# About this task
Produce the records below again, word for word, but stop after the line that contains "Predicted complex (target, then".

--

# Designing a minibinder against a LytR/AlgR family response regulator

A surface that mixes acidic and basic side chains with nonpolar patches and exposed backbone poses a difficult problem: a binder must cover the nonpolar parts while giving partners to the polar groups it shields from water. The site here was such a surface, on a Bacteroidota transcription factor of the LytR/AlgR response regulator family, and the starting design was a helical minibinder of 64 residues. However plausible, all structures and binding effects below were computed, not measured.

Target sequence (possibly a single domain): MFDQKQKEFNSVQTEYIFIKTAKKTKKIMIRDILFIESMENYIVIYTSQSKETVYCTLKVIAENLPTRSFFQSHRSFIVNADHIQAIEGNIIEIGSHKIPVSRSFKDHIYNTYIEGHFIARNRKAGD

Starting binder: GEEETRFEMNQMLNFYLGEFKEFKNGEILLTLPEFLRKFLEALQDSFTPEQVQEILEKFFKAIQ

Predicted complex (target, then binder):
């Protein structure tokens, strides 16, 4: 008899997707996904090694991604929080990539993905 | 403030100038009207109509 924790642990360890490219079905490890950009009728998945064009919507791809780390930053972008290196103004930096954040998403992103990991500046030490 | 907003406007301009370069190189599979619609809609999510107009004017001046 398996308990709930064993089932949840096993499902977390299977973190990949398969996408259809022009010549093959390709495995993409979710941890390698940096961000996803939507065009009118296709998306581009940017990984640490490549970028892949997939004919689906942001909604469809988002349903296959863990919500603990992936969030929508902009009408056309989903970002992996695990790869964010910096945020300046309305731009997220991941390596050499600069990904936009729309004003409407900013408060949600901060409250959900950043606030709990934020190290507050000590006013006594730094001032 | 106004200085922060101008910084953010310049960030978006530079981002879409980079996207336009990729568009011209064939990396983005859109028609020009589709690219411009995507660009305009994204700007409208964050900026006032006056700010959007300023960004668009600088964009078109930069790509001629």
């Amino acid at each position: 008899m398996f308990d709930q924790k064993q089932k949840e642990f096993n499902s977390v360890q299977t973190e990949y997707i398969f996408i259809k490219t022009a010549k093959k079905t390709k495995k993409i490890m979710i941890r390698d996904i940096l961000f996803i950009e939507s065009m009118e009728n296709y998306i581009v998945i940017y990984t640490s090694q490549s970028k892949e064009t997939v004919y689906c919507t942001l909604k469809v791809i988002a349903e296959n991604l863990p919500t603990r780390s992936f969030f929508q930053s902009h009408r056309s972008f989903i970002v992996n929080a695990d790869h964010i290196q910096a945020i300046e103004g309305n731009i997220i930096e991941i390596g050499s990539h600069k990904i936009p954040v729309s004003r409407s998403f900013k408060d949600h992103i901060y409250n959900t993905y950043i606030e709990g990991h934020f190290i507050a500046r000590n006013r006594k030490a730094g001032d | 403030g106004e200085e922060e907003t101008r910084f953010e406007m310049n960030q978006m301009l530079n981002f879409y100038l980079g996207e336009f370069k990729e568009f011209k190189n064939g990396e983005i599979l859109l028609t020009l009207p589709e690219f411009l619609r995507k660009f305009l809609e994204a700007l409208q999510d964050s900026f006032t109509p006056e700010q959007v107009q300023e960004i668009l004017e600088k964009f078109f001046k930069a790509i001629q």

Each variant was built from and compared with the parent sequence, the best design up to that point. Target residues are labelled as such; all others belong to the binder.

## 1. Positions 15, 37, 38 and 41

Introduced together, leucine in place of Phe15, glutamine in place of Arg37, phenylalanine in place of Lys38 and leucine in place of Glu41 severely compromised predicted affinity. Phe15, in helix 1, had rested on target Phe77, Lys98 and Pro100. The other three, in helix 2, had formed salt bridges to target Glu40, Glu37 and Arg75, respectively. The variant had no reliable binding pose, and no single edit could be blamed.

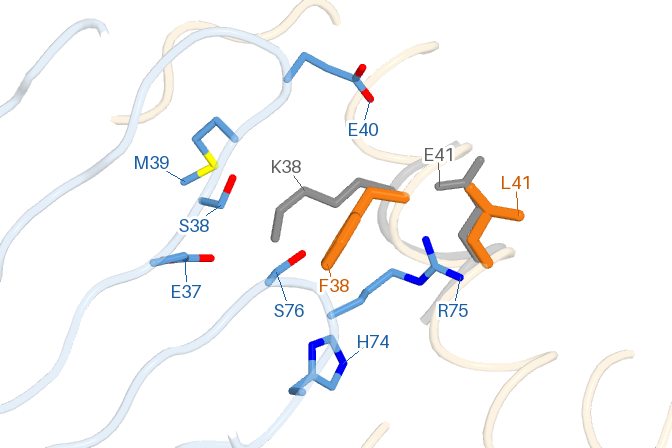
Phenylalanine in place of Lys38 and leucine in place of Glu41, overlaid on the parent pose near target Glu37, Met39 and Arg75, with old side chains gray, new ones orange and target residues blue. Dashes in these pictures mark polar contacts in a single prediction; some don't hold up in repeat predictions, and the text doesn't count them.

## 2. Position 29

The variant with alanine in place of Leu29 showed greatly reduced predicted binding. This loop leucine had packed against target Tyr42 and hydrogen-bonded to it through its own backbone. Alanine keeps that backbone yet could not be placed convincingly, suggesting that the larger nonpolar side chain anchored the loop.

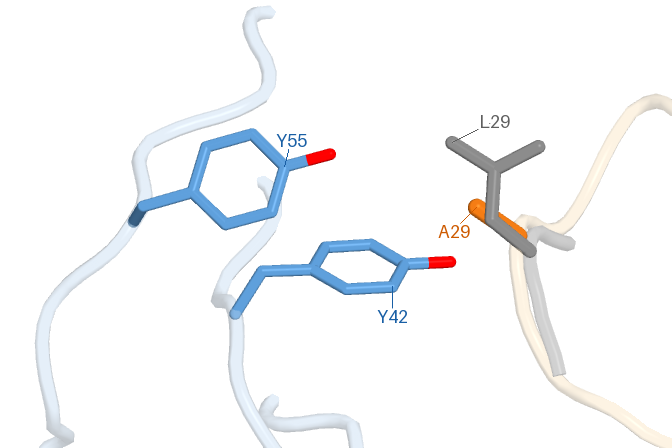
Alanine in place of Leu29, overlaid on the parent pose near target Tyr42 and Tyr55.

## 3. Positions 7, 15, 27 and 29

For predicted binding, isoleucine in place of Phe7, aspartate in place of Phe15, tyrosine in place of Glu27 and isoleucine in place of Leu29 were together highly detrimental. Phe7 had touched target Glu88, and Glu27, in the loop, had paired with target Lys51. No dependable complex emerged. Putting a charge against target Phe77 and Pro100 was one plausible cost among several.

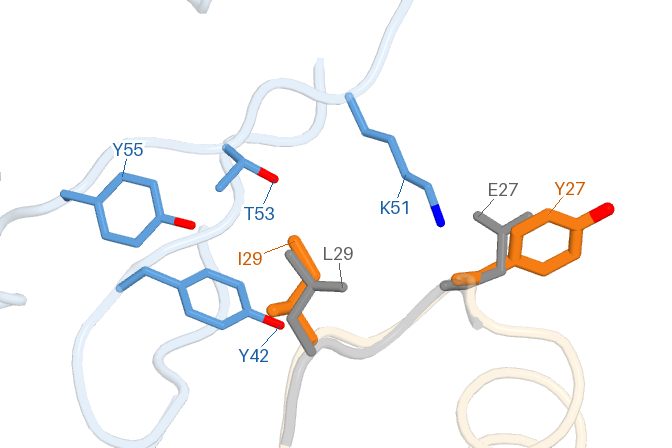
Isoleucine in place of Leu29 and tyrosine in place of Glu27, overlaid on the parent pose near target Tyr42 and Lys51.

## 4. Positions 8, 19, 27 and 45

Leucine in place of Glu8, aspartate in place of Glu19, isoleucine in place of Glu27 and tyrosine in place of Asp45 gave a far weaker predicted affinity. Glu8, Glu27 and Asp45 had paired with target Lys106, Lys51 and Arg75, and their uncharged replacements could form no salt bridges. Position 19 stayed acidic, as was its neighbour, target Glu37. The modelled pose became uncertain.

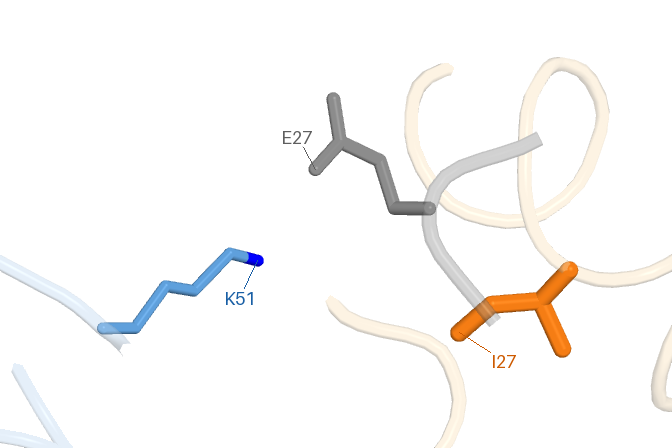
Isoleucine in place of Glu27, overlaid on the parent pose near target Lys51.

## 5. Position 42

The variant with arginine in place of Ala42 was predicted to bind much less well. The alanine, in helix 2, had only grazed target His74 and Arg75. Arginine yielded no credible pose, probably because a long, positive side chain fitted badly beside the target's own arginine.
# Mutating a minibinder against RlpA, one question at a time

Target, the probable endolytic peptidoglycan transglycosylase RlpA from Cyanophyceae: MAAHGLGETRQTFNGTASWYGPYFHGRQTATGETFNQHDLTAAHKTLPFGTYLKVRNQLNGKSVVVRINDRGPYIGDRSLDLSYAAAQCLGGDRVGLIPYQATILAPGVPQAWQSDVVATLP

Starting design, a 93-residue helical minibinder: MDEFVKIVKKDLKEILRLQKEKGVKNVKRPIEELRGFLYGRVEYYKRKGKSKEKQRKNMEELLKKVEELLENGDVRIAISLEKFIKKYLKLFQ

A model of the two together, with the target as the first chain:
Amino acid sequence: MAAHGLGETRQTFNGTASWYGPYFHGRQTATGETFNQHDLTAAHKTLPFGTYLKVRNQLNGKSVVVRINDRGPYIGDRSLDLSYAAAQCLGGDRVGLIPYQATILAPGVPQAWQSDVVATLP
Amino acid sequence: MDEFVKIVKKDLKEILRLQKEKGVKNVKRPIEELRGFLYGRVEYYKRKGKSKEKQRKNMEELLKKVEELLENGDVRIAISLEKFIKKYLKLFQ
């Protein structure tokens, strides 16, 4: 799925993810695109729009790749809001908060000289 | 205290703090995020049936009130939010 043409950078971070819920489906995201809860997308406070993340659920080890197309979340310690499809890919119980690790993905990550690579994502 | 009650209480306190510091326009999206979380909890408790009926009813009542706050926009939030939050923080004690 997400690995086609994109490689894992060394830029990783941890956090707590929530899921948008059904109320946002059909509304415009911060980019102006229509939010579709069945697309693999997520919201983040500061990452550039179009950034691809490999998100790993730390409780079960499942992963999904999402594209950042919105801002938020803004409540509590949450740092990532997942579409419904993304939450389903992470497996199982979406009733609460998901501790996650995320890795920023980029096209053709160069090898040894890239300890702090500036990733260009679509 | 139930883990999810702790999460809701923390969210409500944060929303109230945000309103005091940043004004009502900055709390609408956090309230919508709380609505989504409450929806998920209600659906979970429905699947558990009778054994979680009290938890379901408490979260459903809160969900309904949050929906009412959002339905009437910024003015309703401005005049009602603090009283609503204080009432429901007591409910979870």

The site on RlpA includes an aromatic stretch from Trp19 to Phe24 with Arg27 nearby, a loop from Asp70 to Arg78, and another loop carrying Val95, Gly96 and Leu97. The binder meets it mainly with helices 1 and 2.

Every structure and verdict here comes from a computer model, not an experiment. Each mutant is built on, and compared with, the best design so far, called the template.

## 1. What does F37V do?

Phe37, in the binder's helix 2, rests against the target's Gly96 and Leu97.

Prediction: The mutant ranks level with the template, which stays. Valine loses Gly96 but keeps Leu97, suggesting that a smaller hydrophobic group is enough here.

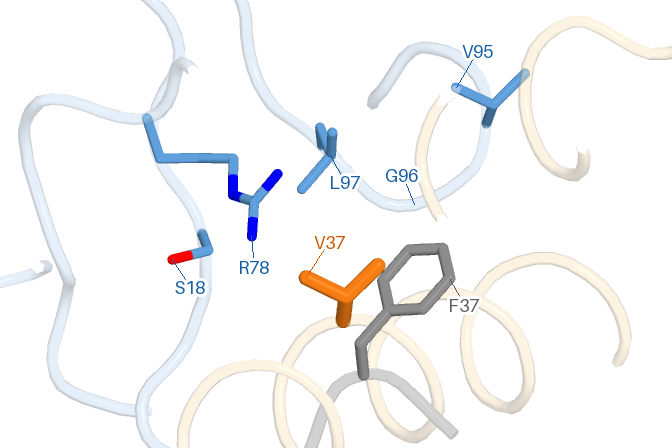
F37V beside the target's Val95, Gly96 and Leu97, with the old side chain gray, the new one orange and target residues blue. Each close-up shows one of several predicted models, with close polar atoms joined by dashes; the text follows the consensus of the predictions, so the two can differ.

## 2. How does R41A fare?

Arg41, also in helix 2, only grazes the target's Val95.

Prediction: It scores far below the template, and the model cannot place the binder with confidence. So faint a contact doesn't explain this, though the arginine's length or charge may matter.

--

# Output of the task
# Designing a minibinder against a LytR/AlgR family response regulator

A surface that mixes acidic and basic side chains with nonpolar patches and exposed backbone poses a difficult problem: a binder must cover the nonpolar parts while giving partners to the polar groups it shields from water. The site here was such a surface, on a Bacteroidota transcription factor of the LytR/AlgR response regulator family, and the starting design was a helical minibinder of 64 residues. However plausible, all structures and binding effects below were computed, not measured.

Target sequence (possibly a single domain): MFDQKQKEFNSVQTEYIFIKTAKKTKKIMIRDILFIESMENYIVIYTSQSKETVYCTLKVIAENLPTRSFFQSHRSFIVNADHIQAIEGNIIEIGSHKIPVSRSFKDHIYNTYIEGHFIARNRKAGD

Starting binder: GEEETRFEMNQMLNFYLGEFKEFKNGEILLTLPEFLRKFLEALQDSFTPEQVQEILEKFFKAIQ

Predicted complex (target, then binder):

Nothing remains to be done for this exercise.